### EXERCISE DATA

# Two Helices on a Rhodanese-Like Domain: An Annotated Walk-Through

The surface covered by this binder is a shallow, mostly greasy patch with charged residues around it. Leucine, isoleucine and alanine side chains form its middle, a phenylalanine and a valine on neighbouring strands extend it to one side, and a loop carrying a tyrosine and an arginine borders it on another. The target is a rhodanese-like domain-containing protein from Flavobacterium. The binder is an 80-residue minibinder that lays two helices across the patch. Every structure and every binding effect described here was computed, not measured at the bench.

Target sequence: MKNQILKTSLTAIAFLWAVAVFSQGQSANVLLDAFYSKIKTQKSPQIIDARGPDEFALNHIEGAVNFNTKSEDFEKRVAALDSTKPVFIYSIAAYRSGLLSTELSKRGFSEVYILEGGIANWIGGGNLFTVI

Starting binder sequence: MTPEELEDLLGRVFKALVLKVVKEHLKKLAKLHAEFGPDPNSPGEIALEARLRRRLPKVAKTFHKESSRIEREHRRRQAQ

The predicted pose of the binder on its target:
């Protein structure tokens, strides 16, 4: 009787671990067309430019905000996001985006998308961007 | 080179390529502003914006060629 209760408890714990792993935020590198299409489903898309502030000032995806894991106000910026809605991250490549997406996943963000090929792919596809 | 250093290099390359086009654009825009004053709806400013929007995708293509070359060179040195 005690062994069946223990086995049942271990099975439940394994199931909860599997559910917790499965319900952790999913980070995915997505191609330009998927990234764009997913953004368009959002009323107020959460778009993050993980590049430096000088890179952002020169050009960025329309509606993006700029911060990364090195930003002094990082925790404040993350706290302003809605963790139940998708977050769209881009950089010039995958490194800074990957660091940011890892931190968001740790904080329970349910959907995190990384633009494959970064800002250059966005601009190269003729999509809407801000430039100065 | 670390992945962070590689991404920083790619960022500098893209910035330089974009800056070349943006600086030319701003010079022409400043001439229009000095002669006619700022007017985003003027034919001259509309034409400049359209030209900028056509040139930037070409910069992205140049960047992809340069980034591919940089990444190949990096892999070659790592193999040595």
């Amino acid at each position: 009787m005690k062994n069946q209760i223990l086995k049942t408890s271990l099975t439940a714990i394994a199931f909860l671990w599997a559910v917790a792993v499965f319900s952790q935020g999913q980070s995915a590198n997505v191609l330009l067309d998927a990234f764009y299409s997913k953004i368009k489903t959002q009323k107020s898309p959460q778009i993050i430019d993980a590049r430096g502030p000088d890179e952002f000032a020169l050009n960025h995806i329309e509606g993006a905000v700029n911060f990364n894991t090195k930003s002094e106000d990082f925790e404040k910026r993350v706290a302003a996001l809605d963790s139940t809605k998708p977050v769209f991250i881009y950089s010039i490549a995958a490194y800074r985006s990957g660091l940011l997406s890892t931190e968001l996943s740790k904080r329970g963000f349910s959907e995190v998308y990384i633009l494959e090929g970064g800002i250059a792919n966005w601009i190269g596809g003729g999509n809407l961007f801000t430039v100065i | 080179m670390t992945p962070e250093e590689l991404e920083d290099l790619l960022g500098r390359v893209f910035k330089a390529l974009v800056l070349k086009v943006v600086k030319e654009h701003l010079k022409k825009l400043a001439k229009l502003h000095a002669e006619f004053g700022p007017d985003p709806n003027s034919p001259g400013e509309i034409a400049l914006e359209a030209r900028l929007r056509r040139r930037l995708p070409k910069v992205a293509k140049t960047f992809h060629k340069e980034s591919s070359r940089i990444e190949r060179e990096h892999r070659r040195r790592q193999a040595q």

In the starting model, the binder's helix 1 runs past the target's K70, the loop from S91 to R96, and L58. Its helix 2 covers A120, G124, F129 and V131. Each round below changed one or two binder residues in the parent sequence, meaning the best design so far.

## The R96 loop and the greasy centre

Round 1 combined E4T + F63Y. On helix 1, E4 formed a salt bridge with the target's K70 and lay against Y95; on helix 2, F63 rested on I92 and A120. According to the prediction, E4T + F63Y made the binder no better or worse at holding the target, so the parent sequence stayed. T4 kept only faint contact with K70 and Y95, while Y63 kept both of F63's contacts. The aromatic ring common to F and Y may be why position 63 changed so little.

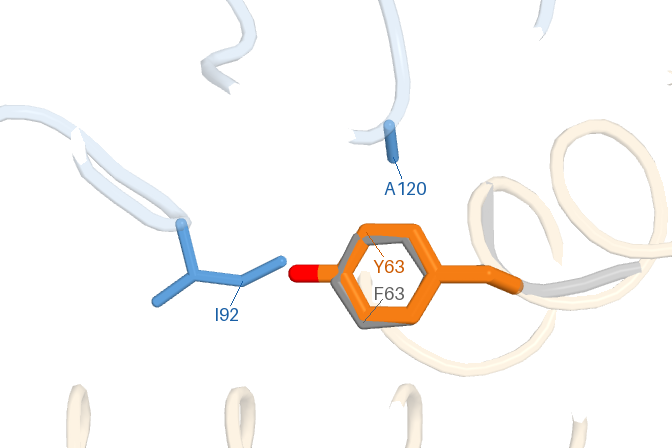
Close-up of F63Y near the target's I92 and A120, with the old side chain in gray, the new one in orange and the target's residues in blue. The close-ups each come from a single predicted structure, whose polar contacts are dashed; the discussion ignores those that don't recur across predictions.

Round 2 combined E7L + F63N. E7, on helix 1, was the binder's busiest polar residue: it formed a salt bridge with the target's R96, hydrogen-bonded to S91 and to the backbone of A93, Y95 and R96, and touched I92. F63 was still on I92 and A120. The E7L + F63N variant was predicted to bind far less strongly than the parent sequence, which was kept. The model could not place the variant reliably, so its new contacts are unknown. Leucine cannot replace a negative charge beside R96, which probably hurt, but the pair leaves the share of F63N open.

######

YOUR ASSIGNMENT -> From the line with "Round 1 combined" through the end of the listing, write out every line exactly, leaving out the pictures.

RESPONSE TO THE EXERCISE ->
Round 1 combined E4T + F63Y. On helix 1, E4 formed a salt bridge with the target's K70 and lay against Y95; on helix 2, F63 rested on I92 and A120. According to the prediction, E4T + F63Y made the binder no better or worse at holding the target, so the parent sequence stayed. T4 kept only faint contact with K70 and Y95, while Y63 kept both of F63's contacts. The aromatic ring common to F and Y may be why position 63 changed so little.

Close-up of F63Y near the target's I92 and A120, with the old side chain in gray, the new one in orange and the target's residues in blue. The close-ups each come from a single predicted structure, whose polar contacts are dashed; the discussion ignores those that don't recur across predictions.

Round 2 combined E7L + F63N. E7, on helix 1, was the binder's busiest polar residue: it formed a salt bridge with the target's R96, hydrogen-bonded to S91 and to the backbone of A93, Y95 and R96, and touched I92. F63 was still on I92 and A120. The E7L + F63N variant was predicted to bind far less strongly than the parent sequence, which was kept. The model could not place the variant reliably, so its new contacts are unknown. Leucine cannot replace a negative charge beside R96, which probably hurt, but the pair leaves the share of F63N open.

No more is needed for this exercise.